_Collected data entries_:
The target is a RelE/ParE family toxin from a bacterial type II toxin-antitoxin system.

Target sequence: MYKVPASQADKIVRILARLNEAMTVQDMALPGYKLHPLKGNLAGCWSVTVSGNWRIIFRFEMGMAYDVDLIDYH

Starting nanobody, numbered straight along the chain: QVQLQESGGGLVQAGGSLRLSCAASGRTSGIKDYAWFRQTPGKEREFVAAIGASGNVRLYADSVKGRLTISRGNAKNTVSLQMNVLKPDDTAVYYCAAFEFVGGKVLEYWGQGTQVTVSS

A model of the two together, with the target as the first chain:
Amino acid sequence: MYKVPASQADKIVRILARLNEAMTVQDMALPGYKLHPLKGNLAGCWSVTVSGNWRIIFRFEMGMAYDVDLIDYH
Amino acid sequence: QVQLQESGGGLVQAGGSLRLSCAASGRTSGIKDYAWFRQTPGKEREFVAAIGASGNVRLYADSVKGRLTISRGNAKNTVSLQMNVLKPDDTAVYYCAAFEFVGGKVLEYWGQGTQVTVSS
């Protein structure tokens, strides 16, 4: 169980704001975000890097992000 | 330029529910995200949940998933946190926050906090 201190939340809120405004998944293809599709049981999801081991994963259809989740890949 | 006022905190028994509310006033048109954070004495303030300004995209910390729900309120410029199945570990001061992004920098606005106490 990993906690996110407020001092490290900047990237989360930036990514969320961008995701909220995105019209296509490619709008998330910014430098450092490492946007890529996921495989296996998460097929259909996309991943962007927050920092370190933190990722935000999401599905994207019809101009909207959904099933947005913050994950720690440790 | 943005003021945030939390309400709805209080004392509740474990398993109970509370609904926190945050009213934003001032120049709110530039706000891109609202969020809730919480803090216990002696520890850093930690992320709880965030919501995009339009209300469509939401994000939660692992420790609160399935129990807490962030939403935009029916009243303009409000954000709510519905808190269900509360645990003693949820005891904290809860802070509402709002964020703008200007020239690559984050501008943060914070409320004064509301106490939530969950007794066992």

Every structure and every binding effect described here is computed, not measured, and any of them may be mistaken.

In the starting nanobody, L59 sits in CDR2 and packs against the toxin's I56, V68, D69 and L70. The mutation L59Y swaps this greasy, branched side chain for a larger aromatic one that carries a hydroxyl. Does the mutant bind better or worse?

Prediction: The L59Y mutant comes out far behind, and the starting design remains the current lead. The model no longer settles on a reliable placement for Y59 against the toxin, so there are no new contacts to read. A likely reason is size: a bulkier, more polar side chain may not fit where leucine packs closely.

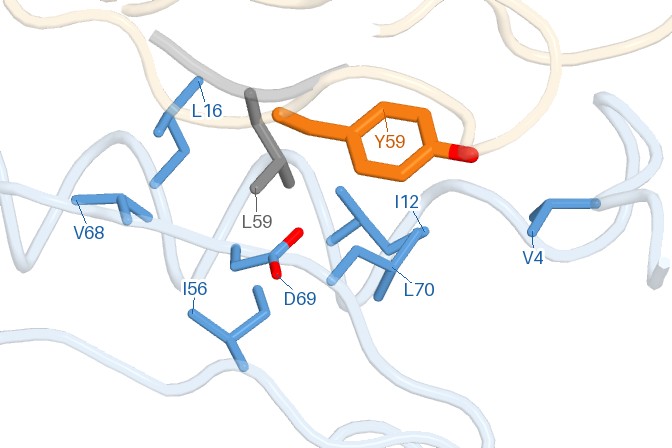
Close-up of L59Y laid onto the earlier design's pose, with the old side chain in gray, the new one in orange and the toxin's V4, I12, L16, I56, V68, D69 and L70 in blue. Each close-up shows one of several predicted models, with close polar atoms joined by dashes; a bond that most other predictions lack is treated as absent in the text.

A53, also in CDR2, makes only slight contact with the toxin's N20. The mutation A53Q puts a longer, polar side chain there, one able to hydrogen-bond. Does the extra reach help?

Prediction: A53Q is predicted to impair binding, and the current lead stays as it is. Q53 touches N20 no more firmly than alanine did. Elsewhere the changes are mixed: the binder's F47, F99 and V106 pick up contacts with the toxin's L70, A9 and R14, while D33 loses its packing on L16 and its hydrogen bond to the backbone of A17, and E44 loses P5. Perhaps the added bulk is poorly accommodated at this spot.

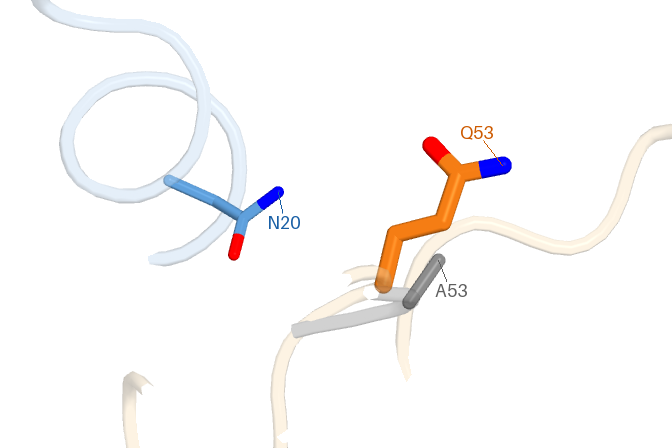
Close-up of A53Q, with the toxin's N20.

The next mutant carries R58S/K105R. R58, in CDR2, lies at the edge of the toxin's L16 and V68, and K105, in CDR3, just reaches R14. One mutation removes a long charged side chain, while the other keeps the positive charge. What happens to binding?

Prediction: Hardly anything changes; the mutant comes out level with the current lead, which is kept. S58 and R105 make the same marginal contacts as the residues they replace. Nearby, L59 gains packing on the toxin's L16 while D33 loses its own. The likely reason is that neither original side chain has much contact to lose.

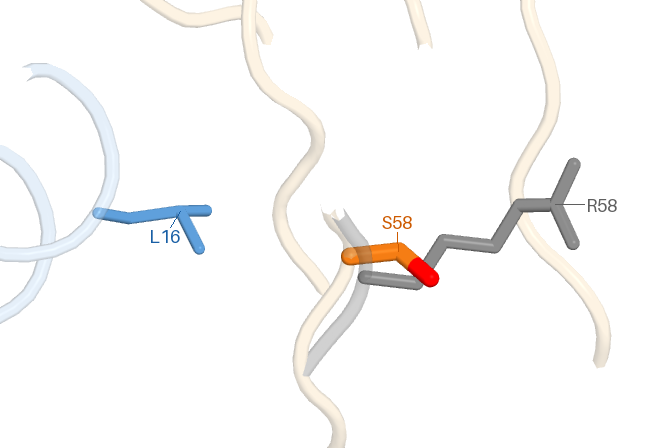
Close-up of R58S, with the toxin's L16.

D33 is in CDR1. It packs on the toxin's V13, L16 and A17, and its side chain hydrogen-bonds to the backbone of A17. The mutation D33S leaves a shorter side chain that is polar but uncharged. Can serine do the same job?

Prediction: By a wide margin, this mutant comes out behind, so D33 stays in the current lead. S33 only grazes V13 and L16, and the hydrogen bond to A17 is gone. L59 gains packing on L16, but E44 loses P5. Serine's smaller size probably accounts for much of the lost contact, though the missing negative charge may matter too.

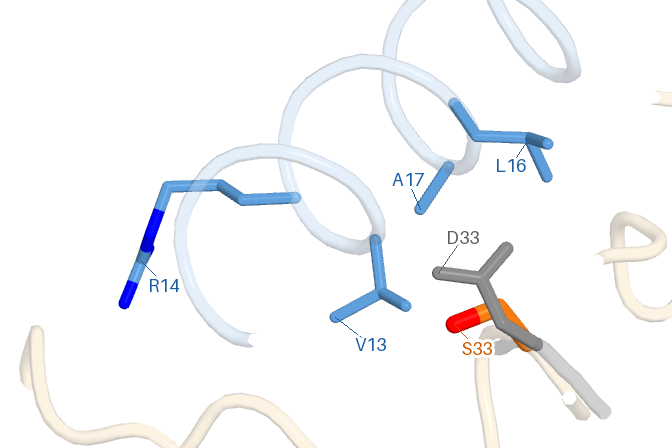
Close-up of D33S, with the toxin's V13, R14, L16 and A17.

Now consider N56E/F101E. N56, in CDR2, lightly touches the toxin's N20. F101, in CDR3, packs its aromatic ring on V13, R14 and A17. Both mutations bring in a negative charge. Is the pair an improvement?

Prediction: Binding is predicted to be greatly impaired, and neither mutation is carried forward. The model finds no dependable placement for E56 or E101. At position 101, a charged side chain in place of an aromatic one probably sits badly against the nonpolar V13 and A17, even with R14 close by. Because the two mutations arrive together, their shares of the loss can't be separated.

_GOAL OF THE EXERCISE_: Retype each line above exactly. Leave the images out.

_WORKED SOLUTION_:
The target is a RelE/ParE family toxin from a bacterial type II toxin-antitoxin system.

Target sequence: MYKVPASQADKIVRILARLNEAMTVQDMALPGYKLHPLKGNLAGCWSVTVSGNWRIIFRFEMGMAYDVDLIDYH

Starting nanobody, numbered straight along the chain: QVQLQESGGGLVQAGGSLRLSCAASGRTSGIKDYAWFRQTPGKEREFVAAIGASGNVRLYADSVKGRLTISRGNAKNTVSLQMNVLKPDDTAVYYCAAFEFVGGKVLEYWGQGTQVTVSS

A model of the two together, with the target as the first chain:
Amino acid sequence: MYKVPASQADKIVRILARLNEAMTVQDMALPGYKLHPLKGNLAGCWSVTVSGNWRIIFRFEMGMAYDVDLIDYH
Amino acid sequence: QVQLQESGGGLVQAGGSLRLSCAASGRTSGIKDYAWFRQTPGKEREFVAAIGASGNVRLYADSVKGRLTISRGNAKNTVSLQMNVLKPDDTAVYYCAAFEFVGGKVLEYWGQGTQVTVSS
């Protein structure tokens, strides 16, 4: 169980704001975000890097992000 | 330029529910995200949940998933946190926050906090 201190939340809120405004998944293809599709049981999801081991994963259809989740890949 | 006022905190028994509310006033048109954070004495303030300004995209910390729900309120410029199945570990001061992004920098606005106490 990993906690996110407020001092490290900047990237989360930036990514969320961008995701909220995105019209296509490619709008998330910014430098450092490492946007890529996921495989296996998460097929259909996309991943962007927050920092370190933190990722935000999401599905994207019809101009909207959904099933947005913050994950720690440790 | 943005003021945030939390309400709805209080004392509740474990398993109970509370609904926190945050009213934003001032120049709110530039706000891109609202969020809730919480803090216990002696520890850093930690992320709880965030919501995009339009209300469509939401994000939660692992420790609160399935129990807490962030939403935009029916009243303009409000954000709510519905808190269900509360645990003693949820005891904290809860802070509402709002964020703008200007020239690559984050501008943060914070409320004064509301106490939530969950007794066992």

Every structure and every binding effect described here is computed, not measured, and any of them may be mistaken.

In the starting nanobody, L59 sits in CDR2 and packs against the toxin's I56, V68, D69 and L70. The mutation L59Y swaps this greasy, branched side chain for a larger aromatic one that carries a hydroxyl. Does the mutant bind better or worse?

Prediction: The L59Y mutant comes out far behind, and the starting design remains the current lead. The model no longer settles on a reliable placement for Y59 against the toxin, so there are no new contacts to read. A likely reason is size: a bulkier, more polar side chain may not fit where leucine packs closely.

Close-up of L59Y laid onto the earlier design's pose, with the old side chain in gray, the new one in orange and the toxin's V4, I12, L16, I56, V68, D69 and L70 in blue. Each close-up shows one of several predicted models, with close polar atoms joined by dashes; a bond that most other predictions lack is treated as absent in the text.

A53, also in CDR2, makes only slight contact with the toxin's N20. The mutation A53Q puts a longer, polar side chain there, one able to hydrogen-bond. Does the extra reach help?

Prediction: A53Q is predicted to impair binding, and the current lead stays as it is. Q53 touches N20 no more firmly than alanine did. Elsewhere the changes are mixed: the binder's F47, F99 and V106 pick up contacts with the toxin's L70, A9 and R14, while D33 loses its packing on L16 and its hydrogen bond to the backbone of A17, and E44 loses P5. Perhaps the added bulk is poorly accommodated at this spot.

Close-up of A53Q, with the toxin's N20.

The next mutant carries R58S/K105R. R58, in CDR2, lies at the edge of the toxin's L16 and V68, and K105, in CDR3, just reaches R14. One mutation removes a long charged side chain, while the other keeps the positive charge. What happens to binding?

Prediction: Hardly anything changes; the mutant comes out level with the current lead, which is kept. S58 and R105 make the same marginal contacts as the residues they replace. Nearby, L59 gains packing on the toxin's L16 while D33 loses its own. The likely reason is that neither original side chain has much contact to lose.

Close-up of R58S, with the toxin's L16.

D33 is in CDR1. It packs on the toxin's V13, L16 and A17, and its side chain hydrogen-bonds to the backbone of A17. The mutation D33S leaves a shorter side chain that is polar but uncharged. Can serine do the same job?

Prediction: By a wide margin, this mutant comes out behind, so D33 stays in the current lead. S33 only grazes V13 and L16, and the hydrogen bond to A17 is gone. L59 gains packing on L16, but E44 loses P5. Serine's smaller size probably accounts for much of the lost contact, though the missing negative charge may matter too.

Close-up of D33S, with the toxin's V13, R14, L16 and A17.

Now consider N56E/F101E. N56, in CDR2, lightly touches the toxin's N20. F101, in CDR3, packs its aromatic ring on V13, R14 and A17. Both mutations bring in a negative charge. Is the pair an improvement?

Prediction: Binding is predicted to be greatly impaired, and neither mutation is carried forward. The model finds no dependable placement for E56 or E101. At position 101, a charged side chain in place of an aromatic one probably sits badly against the nonpolar V13 and A17, even with R14 close by. Because the two mutations arrive together, their shares of the loss can't be separated.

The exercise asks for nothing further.